▶ _Assigned task_:
For the material below, the expected output is exactly the lines between the line holding "Structural biologist: The" and the line holding "Biochemist: And L32F, in CDR1?", inclusive, with pictures left out.

▶ _Extracted information_:
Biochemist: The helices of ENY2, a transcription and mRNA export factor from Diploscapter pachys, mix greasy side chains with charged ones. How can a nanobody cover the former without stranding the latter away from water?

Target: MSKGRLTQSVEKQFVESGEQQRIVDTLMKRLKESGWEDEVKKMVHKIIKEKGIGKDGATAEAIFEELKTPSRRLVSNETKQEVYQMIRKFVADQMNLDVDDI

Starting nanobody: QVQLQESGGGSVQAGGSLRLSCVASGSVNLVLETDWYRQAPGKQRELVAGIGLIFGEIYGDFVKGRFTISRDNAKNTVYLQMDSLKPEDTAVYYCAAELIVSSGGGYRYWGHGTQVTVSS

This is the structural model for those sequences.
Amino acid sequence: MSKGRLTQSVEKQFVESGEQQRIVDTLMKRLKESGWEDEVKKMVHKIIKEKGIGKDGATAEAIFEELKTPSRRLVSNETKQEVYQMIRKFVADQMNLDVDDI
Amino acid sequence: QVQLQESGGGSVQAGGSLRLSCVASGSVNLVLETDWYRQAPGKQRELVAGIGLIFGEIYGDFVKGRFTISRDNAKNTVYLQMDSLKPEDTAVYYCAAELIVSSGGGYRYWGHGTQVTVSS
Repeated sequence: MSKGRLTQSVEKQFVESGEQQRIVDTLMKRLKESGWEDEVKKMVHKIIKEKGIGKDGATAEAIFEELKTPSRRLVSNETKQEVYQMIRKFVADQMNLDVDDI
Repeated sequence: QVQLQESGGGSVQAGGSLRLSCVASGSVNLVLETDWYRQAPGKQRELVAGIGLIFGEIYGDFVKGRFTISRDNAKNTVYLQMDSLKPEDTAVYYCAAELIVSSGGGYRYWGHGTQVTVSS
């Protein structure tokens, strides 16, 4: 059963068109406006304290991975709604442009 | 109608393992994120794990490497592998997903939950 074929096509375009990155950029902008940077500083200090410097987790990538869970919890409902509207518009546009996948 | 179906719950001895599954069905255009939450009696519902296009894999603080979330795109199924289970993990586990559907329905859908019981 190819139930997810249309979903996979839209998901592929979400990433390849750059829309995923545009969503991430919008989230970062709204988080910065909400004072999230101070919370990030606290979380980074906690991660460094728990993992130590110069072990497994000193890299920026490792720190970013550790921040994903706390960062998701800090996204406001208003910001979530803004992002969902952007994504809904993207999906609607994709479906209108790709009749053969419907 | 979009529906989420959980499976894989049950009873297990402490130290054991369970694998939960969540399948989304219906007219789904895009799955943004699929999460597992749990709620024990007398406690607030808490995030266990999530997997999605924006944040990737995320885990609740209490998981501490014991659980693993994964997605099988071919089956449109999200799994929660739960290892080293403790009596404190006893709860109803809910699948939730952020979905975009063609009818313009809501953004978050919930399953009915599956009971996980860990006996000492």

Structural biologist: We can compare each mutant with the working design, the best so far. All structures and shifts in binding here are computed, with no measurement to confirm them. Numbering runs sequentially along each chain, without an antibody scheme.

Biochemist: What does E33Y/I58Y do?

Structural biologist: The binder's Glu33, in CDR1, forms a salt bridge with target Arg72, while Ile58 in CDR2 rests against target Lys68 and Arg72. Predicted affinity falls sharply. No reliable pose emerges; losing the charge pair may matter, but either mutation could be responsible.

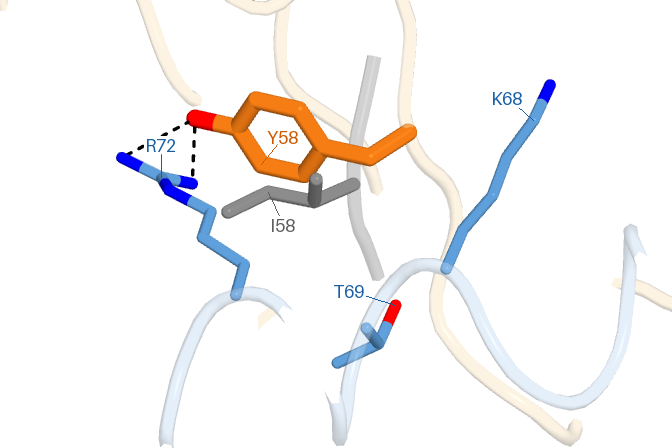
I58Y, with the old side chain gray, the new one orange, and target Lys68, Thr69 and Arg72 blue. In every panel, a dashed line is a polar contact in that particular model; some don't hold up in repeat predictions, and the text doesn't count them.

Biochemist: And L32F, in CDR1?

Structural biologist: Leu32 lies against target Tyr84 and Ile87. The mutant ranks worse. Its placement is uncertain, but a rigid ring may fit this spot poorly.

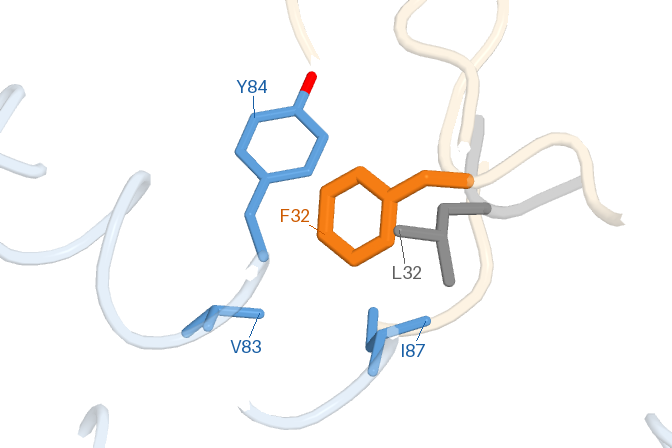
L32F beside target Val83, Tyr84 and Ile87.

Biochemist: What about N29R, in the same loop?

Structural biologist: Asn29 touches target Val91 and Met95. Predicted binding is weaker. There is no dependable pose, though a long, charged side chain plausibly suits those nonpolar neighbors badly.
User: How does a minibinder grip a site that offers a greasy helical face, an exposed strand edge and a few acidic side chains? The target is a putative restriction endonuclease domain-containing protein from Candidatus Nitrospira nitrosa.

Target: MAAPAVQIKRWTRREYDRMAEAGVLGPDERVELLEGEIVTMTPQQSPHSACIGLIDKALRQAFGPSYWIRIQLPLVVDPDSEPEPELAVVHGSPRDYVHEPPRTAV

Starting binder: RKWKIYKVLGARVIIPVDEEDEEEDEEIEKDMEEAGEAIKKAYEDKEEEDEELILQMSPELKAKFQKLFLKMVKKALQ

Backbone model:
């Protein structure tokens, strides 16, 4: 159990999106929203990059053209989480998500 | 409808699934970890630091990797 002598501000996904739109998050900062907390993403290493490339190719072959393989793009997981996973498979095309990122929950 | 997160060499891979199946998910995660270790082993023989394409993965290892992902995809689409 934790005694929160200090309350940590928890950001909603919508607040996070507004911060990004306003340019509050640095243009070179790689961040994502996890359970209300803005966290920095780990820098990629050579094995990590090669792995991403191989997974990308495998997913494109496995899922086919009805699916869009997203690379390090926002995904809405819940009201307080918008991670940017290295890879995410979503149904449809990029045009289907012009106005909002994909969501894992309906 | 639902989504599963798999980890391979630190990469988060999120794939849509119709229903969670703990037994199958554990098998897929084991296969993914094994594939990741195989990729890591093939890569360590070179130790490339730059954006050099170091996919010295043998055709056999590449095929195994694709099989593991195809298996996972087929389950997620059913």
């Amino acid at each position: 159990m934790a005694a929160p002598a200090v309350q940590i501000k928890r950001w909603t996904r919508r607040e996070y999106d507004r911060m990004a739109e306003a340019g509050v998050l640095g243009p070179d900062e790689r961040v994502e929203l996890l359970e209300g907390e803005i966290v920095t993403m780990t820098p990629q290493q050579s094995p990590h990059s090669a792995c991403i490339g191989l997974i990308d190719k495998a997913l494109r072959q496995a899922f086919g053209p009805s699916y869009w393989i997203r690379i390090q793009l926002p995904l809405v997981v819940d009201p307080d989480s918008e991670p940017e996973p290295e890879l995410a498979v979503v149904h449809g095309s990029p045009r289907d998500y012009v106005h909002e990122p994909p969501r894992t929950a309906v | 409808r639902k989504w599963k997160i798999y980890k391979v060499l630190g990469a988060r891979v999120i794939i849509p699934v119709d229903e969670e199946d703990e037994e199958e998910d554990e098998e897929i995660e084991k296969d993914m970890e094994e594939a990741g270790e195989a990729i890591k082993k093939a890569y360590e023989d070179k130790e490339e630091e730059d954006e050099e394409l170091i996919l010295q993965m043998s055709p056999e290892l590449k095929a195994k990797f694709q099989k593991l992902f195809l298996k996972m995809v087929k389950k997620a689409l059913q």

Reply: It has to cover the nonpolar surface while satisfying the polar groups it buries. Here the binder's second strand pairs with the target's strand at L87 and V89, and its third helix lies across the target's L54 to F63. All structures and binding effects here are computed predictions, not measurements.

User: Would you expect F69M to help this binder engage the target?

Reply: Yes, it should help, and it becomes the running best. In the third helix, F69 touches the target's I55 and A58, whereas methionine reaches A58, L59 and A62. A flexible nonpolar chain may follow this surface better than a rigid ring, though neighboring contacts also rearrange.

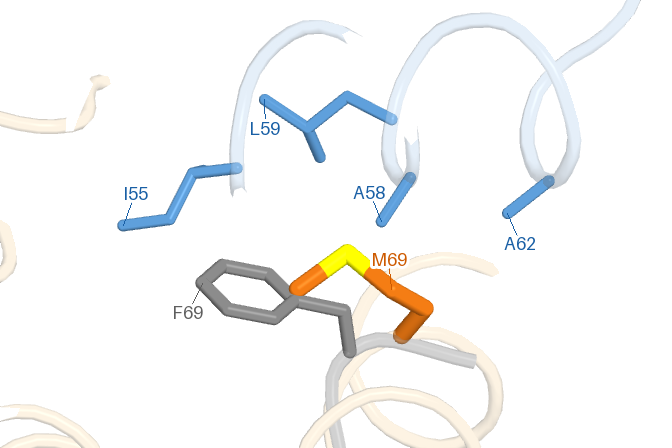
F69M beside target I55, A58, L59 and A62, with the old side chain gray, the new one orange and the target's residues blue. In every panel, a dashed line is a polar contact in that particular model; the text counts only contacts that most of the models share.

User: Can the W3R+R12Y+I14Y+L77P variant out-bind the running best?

▶ _Written solution_:
Structural biologist: The binder's Glu33, in CDR1, forms a salt bridge with target Arg72, while Ile58 in CDR2 rests against target Lys68 and Arg72. Predicted affinity falls sharply. No reliable pose emerges; losing the charge pair may matter, but either mutation could be responsible.

I58Y, with the old side chain gray, the new one orange, and target Lys68, Thr69 and Arg72 blue. In every panel, a dashed line is a polar contact in that particular model; some don't hold up in repeat predictions, and the text doesn't count them.

Biochemist: And L32F, in CDR1?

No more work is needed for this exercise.